Being overweight has well-documented consequences on our health, however, a more obscure side-effect of this state is brain damage. To make it worse, the particular type of brain damage, caused by excess weight, actually makes it harder to get back in shape and causes a vicious circle many people can't reverse.
More Weight, Less Brain
A six-year study, published in the journal of Neurology, found a correlation between obesity and the thinning of the cerebral cortex - the area, responsible for thinking, talking, and seeing. The higher the body mass index (BMI) and the larger the waist of the 1,300 participants were, the thinner their brain cortex was.
And we're not talking about a barely noticeable correlation that was valid only for certain people in the study. On the contrary, it applied to participants across the board and resembled an actual mathematical equation with its consistency - every single unit increase in BMI was reflected in a substantial decrease of the brain cortex's thickness.
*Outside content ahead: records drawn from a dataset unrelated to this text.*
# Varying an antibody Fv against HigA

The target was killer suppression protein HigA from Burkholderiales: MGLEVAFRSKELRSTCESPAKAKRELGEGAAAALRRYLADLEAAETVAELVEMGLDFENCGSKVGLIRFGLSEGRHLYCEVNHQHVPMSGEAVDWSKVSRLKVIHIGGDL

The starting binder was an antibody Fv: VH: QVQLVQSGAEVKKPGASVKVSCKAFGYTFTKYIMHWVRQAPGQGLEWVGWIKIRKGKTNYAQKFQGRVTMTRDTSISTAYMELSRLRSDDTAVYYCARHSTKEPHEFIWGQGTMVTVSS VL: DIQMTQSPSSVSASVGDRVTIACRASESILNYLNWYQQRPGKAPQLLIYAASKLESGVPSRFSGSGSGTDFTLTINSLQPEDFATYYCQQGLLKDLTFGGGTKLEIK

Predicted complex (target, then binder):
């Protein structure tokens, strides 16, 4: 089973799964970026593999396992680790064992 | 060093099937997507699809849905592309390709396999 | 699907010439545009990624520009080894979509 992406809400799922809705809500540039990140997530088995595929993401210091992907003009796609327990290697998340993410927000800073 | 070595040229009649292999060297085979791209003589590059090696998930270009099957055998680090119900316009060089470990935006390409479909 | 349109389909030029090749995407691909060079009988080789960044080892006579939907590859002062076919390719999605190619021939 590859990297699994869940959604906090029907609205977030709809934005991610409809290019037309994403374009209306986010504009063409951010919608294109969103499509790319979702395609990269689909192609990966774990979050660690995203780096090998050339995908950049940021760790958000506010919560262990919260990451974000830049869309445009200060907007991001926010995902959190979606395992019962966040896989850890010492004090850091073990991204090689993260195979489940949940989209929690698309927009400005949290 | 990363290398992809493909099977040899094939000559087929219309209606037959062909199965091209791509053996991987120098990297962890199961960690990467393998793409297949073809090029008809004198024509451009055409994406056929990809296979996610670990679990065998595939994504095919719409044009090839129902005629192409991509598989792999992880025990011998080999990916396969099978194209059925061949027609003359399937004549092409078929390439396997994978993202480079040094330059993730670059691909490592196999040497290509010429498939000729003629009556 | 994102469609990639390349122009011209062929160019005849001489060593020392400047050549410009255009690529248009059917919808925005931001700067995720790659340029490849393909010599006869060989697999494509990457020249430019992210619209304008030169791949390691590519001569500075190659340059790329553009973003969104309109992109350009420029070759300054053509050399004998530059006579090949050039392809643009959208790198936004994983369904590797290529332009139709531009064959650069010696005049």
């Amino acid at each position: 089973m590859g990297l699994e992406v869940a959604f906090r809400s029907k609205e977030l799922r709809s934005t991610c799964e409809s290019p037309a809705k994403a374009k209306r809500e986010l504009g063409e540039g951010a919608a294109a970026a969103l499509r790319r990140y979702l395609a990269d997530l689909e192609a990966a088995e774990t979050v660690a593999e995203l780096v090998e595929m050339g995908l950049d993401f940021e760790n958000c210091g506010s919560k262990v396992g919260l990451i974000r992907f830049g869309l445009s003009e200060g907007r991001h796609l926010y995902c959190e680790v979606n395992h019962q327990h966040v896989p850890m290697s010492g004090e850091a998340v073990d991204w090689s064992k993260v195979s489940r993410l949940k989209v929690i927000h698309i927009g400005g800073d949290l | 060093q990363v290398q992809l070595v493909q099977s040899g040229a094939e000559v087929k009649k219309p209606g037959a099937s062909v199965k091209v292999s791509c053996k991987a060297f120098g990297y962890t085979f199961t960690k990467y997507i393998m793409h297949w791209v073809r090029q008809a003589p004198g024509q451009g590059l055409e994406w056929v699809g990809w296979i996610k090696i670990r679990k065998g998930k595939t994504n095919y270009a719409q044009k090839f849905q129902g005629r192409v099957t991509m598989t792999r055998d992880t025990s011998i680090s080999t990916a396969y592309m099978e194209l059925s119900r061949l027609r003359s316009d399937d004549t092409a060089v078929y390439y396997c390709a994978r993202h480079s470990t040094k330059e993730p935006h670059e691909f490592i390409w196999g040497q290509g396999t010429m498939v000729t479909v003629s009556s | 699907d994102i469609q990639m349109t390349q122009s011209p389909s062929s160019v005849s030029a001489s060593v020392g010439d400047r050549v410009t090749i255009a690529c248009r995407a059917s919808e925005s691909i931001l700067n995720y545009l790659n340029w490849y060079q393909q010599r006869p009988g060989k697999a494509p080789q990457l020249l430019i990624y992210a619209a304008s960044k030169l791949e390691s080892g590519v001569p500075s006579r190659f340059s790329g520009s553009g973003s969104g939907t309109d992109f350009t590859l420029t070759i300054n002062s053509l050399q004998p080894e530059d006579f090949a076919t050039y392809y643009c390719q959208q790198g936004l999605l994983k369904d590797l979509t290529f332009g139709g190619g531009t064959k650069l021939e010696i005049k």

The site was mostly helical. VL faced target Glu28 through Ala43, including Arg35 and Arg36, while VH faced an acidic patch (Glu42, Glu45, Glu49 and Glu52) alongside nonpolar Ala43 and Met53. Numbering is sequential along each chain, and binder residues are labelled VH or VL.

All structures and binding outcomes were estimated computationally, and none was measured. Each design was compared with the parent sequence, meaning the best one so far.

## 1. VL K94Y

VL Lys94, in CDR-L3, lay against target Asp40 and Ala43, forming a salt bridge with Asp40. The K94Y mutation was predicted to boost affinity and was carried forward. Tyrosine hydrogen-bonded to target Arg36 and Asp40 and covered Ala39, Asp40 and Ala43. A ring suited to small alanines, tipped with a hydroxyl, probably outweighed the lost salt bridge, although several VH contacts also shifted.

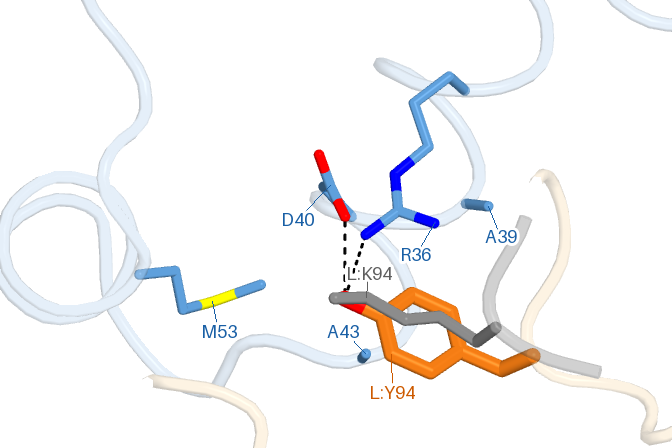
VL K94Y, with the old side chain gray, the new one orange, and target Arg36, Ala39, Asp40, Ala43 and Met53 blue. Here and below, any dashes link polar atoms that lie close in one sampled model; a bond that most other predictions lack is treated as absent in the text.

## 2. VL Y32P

It's almost as if people's extra fat came directly from their brain. That eerie correlation was most pronounced in obese people under the age of 65, whose brains were more than 10 years older than their natural age.
The average age of the participants was 64.
These findings don't represent some isolated case, either. Previous studies have discovered that excess weight leads to inflammation of the hypothalamus - precisely that part of the brain that is practically the control center of body weight. Inflammation in the brain causes serious neurodegeneration. On top of that, the process begins practically immediately - it's almost as if the first couple of extra pounds go straight to attacking the hypothalamus.
This is why it's harder to shed extra weight than to maintain a healthy one in the first place - the excess weight triggers a chain reaction that can easily snowball and spin out of control.